▶ **Task item**
Would you reproduce each line below exactly, leaving every picture out?
============================================================
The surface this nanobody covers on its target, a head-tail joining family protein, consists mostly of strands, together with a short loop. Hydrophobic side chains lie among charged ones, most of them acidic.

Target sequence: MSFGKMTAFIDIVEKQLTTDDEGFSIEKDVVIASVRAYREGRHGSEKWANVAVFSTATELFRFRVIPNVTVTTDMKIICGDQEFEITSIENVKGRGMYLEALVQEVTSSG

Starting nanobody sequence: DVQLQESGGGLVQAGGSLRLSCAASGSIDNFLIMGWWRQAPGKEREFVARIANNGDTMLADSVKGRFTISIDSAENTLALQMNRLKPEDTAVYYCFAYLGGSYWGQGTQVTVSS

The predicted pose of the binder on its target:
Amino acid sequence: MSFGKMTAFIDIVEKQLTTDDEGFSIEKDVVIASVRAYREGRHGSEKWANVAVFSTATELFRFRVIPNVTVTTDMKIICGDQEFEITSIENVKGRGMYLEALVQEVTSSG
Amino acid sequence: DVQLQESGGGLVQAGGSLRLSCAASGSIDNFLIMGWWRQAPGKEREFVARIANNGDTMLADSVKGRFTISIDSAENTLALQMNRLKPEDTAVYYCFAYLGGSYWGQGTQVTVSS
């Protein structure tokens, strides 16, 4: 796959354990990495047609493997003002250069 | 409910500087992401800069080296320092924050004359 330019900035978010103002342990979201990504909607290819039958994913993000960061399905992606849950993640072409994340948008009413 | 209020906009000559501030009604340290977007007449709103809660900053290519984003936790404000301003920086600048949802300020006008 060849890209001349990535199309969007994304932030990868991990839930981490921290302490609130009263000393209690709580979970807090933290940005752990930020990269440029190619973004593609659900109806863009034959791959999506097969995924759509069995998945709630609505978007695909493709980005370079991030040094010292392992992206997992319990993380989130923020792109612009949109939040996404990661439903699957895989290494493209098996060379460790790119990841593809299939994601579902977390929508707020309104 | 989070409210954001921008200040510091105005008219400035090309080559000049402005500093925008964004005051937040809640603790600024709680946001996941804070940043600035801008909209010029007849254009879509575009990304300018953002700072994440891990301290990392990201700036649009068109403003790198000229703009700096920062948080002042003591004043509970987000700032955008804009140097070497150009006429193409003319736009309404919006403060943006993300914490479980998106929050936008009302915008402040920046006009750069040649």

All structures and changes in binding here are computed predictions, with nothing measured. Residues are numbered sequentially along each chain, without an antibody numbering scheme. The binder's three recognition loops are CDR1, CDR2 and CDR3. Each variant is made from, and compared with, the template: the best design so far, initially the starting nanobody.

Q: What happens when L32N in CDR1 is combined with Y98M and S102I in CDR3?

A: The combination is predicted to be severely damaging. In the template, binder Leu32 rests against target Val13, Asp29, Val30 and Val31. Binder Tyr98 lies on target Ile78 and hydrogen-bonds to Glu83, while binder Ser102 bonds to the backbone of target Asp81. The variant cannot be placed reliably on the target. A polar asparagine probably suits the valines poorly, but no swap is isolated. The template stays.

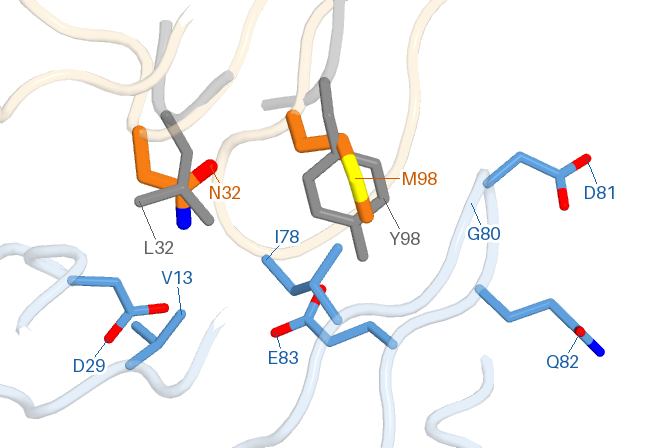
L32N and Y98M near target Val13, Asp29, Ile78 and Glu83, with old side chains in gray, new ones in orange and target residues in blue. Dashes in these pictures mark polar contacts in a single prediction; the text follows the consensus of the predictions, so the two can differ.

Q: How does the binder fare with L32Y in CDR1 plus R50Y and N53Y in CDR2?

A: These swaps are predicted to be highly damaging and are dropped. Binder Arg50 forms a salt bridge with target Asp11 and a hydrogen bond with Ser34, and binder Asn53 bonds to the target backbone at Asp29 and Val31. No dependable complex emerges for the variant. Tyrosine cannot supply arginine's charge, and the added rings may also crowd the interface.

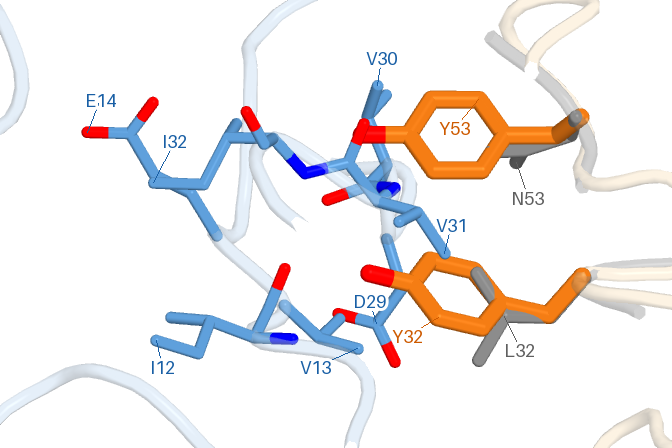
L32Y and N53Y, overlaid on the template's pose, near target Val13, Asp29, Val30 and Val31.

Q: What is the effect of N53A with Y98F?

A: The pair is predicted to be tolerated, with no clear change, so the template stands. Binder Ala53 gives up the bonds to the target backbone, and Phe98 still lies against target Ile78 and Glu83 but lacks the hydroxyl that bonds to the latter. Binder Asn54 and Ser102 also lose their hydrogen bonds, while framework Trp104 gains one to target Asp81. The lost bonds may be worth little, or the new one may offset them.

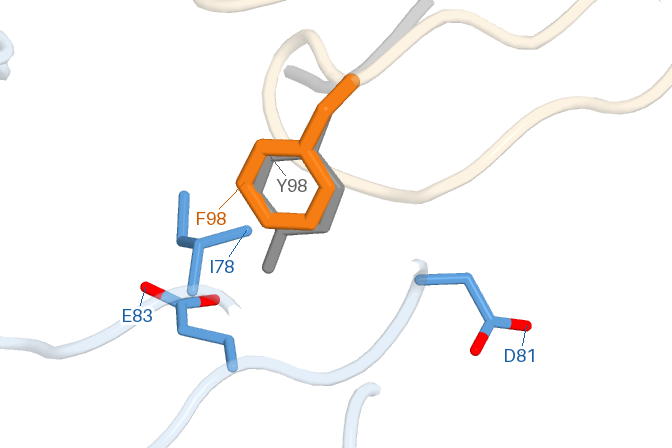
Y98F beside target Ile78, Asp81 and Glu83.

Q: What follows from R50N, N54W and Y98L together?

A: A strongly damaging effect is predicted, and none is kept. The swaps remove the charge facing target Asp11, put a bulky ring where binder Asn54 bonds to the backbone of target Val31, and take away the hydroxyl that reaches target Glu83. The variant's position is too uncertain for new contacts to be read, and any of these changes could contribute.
============================================================
▶ **Solution to the exercise**
The surface this nanobody covers on its target, a head-tail joining family protein, consists mostly of strands, together with a short loop. Hydrophobic side chains lie among charged ones, most of them acidic.

Target sequence: MSFGKMTAFIDIVEKQLTTDDEGFSIEKDVVIASVRAYREGRHGSEKWANVAVFSTATELFRFRVIPNVTVTTDMKIICGDQEFEITSIENVKGRGMYLEALVQEVTSSG

Starting nanobody sequence: DVQLQESGGGLVQAGGSLRLSCAASGSIDNFLIMGWWRQAPGKEREFVARIANNGDTMLADSVKGRFTISIDSAENTLALQMNRLKPEDTAVYYCFAYLGGSYWGQGTQVTVSS

The predicted pose of the binder on its target:
Amino acid sequence: MSFGKMTAFIDIVEKQLTTDDEGFSIEKDVVIASVRAYREGRHGSEKWANVAVFSTATELFRFRVIPNVTVTTDMKIICGDQEFEITSIENVKGRGMYLEALVQEVTSSG
Amino acid sequence: DVQLQESGGGLVQAGGSLRLSCAASGSIDNFLIMGWWRQAPGKEREFVARIANNGDTMLADSVKGRFTISIDSAENTLALQMNRLKPEDTAVYYCFAYLGGSYWGQGTQVTVSS
């Protein structure tokens, strides 16, 4: 796959354990990495047609493997003002250069 | 409910500087992401800069080296320092924050004359 330019900035978010103002342990979201990504909607290819039958994913993000960061399905992606849950993640072409994340948008009413 | 209020906009000559501030009604340290977007007449709103809660900053290519984003936790404000301003920086600048949802300020006008 060849890209001349990535199309969007994304932030990868991990839930981490921290302490609130009263000393209690709580979970807090933290940005752990930020990269440029190619973004593609659900109806863009034959791959999506097969995924759509069995998945709630609505978007695909493709980005370079991030040094010292392992992206997992319990993380989130923020792109612009949109939040996404990661439903699957895989290494493209098996060379460790790119990841593809299939994601579902977390929508707020309104 | 989070409210954001921008200040510091105005008219400035090309080559000049402005500093925008964004005051937040809640603790600024709680946001996941804070940043600035801008909209010029007849254009879509575009990304300018953002700072994440891990301290990392990201700036649009068109403003790198000229703009700096920062948080002042003591004043509970987000700032955008804009140097070497150009006429193409003319736009309404919006403060943006993300914490479980998106929050936008009302915008402040920046006009750069040649």

All structures and changes in binding here are computed predictions, with nothing measured. Residues are numbered sequentially along each chain, without an antibody numbering scheme. The binder's three recognition loops are CDR1, CDR2 and CDR3. Each variant is made from, and compared with, the template: the best design so far, initially the starting nanobody.

Q: What happens when L32N in CDR1 is combined with Y98M and S102I in CDR3?

A: The combination is predicted to be severely damaging. In the template, binder Leu32 rests against target Val13, Asp29, Val30 and Val31. Binder Tyr98 lies on target Ile78 and hydrogen-bonds to Glu83, while binder Ser102 bonds to the backbone of target Asp81. The variant cannot be placed reliably on the target. A polar asparagine probably suits the valines poorly, but no swap is isolated. The template stays.

L32N and Y98M near target Val13, Asp29, Ile78 and Glu83, with old side chains in gray, new ones in orange and target residues in blue. Dashes in these pictures mark polar contacts in a single prediction; the text follows the consensus of the predictions, so the two can differ.

Q: How does the binder fare with L32Y in CDR1 plus R50Y and N53Y in CDR2?

A: These swaps are predicted to be highly damaging and are dropped. Binder Arg50 forms a salt bridge with target Asp11 and a hydrogen bond with Ser34, and binder Asn53 bonds to the target backbone at Asp29 and Val31. No dependable complex emerges for the variant. Tyrosine cannot supply arginine's charge, and the added rings may also crowd the interface.

L32Y and N53Y, overlaid on the template's pose, near target Val13, Asp29, Val30 and Val31.

Q: What is the effect of N53A with Y98F?

A: The pair is predicted to be tolerated, with no clear change, so the template stands. Binder Ala53 gives up the bonds to the target backbone, and Phe98 still lies against target Ile78 and Glu83 but lacks the hydroxyl that bonds to the latter. Binder Asn54 and Ser102 also lose their hydrogen bonds, while framework Trp104 gains one to target Asp81. The lost bonds may be worth little, or the new one may offset them.

Y98F beside target Ile78, Asp81 and Glu83.

Q: What follows from R50N, N54W and Y98L together?

A: A strongly damaging effect is predicted, and none is kept. The swaps remove the charge facing target Asp11, put a bulky ring where binder Asn54 bonds to the backbone of target Val31, and take away the hydroxyl that reaches target Glu83. The variant's position is too uncertain for new contacts to be read, and any of these changes could contribute.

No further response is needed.